• Your goal: When a line in the entries below contains the word "uncertain", copy that line.

• Input for this task:
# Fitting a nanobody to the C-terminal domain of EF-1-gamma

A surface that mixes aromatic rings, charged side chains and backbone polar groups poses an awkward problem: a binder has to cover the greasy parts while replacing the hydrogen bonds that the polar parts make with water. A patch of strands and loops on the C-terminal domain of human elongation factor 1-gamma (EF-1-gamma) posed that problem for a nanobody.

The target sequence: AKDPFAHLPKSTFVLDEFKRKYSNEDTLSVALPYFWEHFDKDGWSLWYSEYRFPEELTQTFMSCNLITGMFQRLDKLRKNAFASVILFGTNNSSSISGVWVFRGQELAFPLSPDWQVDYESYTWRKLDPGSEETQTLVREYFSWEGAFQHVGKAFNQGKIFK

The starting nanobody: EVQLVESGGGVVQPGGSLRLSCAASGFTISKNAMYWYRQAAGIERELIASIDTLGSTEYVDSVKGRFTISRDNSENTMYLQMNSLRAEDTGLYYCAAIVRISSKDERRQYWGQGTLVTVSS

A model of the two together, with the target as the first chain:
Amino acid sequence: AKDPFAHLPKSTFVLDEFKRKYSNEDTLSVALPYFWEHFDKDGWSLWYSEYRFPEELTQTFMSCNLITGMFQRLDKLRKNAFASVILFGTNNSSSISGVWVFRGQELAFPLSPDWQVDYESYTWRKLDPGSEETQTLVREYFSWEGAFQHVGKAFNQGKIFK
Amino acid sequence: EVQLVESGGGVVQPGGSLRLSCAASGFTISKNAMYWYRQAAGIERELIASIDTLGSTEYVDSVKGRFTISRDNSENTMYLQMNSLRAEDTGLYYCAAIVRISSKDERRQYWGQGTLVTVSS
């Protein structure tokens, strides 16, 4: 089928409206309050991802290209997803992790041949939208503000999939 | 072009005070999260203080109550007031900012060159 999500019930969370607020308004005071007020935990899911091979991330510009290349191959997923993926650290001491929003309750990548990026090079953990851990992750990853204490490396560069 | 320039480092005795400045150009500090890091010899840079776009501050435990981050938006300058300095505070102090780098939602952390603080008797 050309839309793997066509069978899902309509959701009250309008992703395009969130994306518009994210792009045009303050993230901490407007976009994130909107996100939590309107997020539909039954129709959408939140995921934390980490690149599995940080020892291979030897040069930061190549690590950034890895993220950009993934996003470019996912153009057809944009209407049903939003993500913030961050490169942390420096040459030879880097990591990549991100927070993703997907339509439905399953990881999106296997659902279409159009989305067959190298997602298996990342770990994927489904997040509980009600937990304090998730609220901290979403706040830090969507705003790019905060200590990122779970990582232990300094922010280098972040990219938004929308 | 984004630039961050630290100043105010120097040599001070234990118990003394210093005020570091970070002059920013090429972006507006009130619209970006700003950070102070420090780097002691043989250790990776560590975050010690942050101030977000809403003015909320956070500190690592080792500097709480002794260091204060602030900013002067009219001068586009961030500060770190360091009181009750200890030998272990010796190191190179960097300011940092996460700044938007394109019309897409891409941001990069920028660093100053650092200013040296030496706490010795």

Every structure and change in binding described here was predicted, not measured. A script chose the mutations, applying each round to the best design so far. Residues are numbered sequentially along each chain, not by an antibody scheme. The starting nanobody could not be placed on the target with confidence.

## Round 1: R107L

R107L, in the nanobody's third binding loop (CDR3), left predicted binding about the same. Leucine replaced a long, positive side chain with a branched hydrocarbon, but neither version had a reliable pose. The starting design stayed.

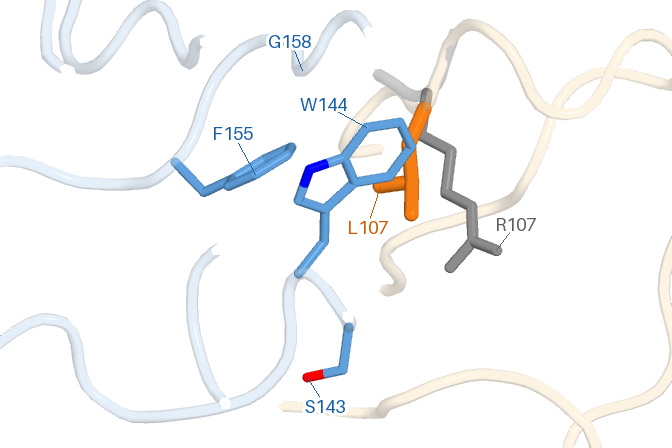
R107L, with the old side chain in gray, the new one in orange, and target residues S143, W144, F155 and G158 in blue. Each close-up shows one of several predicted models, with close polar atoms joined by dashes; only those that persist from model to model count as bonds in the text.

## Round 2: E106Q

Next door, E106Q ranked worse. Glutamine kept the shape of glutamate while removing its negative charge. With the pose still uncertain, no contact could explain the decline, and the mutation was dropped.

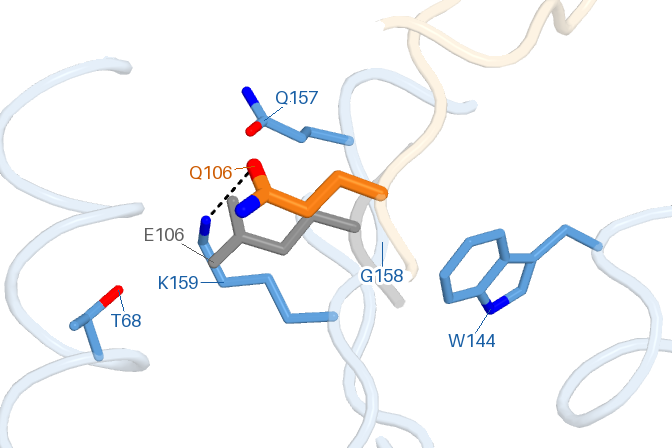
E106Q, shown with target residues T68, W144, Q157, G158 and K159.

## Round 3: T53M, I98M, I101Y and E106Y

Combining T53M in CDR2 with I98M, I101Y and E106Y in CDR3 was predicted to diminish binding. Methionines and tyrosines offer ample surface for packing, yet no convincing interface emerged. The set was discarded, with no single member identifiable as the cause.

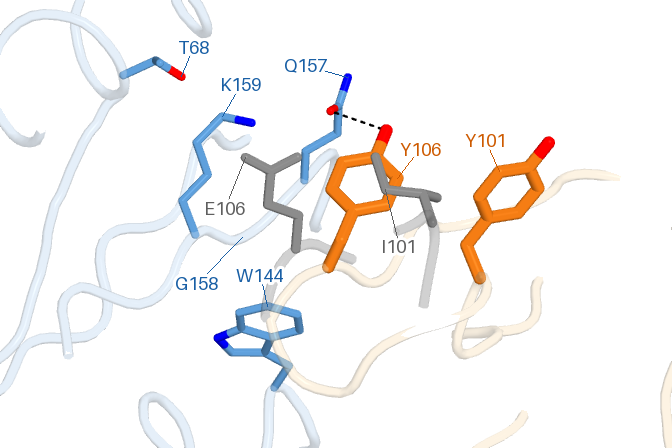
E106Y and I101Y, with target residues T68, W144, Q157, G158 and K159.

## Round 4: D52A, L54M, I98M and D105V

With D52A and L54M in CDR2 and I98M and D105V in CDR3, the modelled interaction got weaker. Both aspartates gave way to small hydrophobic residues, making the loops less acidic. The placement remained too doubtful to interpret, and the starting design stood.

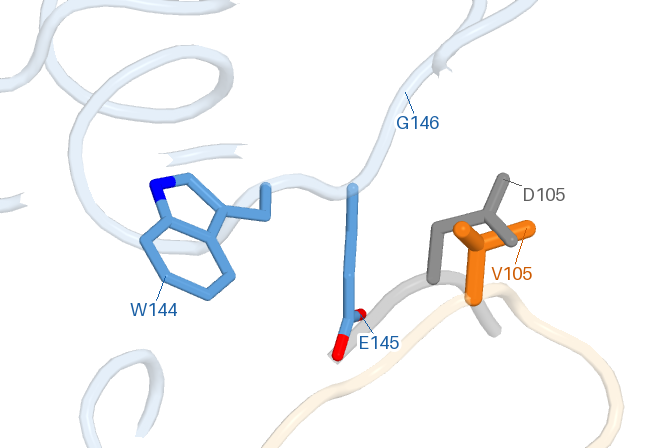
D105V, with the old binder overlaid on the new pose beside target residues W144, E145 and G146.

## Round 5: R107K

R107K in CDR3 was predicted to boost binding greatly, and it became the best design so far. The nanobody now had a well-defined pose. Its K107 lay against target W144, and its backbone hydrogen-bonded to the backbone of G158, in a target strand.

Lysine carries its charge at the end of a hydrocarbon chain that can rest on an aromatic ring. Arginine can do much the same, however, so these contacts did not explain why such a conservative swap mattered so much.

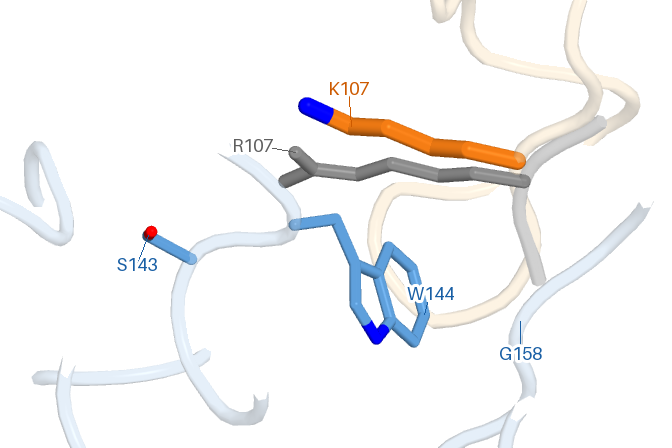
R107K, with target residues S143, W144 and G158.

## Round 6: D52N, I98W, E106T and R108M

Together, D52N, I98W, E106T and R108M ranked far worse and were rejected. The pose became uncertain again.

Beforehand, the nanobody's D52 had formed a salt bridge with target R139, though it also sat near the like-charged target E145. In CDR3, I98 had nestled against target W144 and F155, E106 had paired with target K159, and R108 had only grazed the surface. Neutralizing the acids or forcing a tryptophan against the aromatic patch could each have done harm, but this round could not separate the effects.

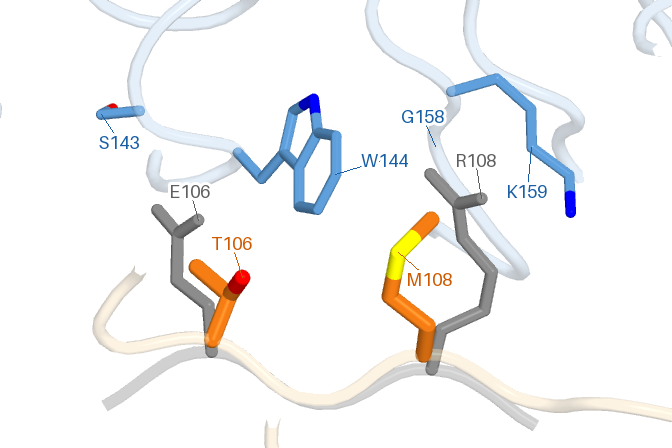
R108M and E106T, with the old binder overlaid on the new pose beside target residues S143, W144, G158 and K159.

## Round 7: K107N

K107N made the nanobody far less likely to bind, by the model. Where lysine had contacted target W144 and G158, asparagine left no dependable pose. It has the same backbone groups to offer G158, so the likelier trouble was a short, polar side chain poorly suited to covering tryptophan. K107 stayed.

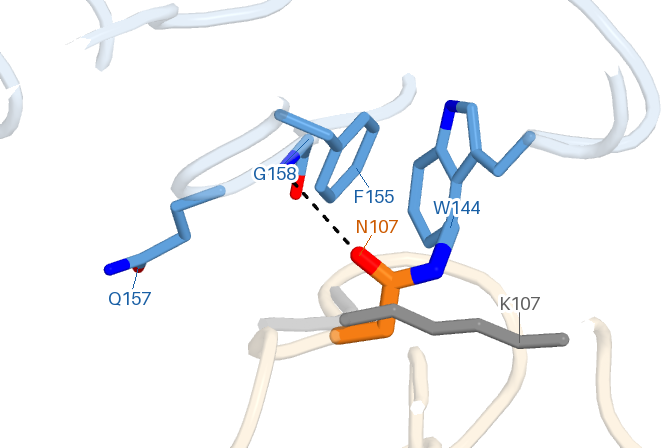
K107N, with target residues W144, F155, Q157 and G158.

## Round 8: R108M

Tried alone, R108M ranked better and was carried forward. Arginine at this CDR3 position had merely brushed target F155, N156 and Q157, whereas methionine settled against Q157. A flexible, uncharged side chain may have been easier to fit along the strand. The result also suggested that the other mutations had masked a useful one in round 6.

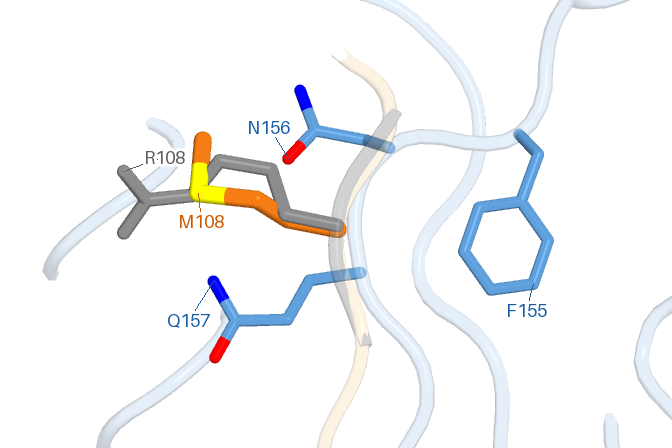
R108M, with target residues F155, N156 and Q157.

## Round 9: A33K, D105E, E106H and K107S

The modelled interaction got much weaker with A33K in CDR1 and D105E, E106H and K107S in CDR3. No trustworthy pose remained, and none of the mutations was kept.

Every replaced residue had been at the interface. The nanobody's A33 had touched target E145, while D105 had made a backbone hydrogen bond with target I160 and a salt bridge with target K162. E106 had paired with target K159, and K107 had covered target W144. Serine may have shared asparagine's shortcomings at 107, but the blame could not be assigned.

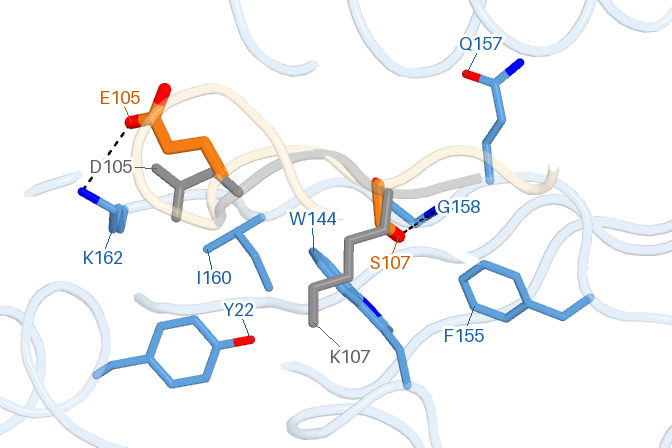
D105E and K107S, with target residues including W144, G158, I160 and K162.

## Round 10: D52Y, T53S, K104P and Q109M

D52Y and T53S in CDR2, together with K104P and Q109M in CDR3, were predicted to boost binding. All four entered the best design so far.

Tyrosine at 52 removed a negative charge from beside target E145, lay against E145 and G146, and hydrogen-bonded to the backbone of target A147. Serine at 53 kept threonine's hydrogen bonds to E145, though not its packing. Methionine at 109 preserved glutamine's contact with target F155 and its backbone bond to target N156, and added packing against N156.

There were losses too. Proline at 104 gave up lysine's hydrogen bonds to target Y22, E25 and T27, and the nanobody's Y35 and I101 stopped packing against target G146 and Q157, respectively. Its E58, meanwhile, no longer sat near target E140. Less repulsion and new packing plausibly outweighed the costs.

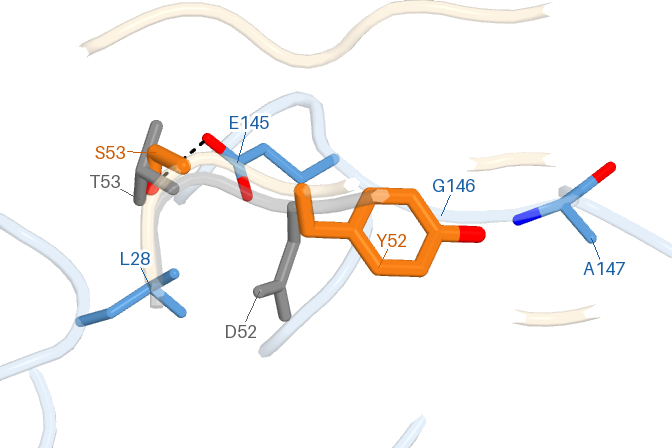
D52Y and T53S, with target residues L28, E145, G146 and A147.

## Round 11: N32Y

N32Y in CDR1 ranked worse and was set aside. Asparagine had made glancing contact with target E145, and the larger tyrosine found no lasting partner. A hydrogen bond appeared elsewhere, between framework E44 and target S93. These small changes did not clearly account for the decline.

• Expected answer:
Next door, E106Q ranked worse. Glutamine kept the shape of glutamate while removing its negative charge. With the pose still uncertain, no contact could explain the decline, and the mutation was dropped.
Together, D52N, I98W, E106T and R108M ranked far worse and were rejected. The pose became uncertain again.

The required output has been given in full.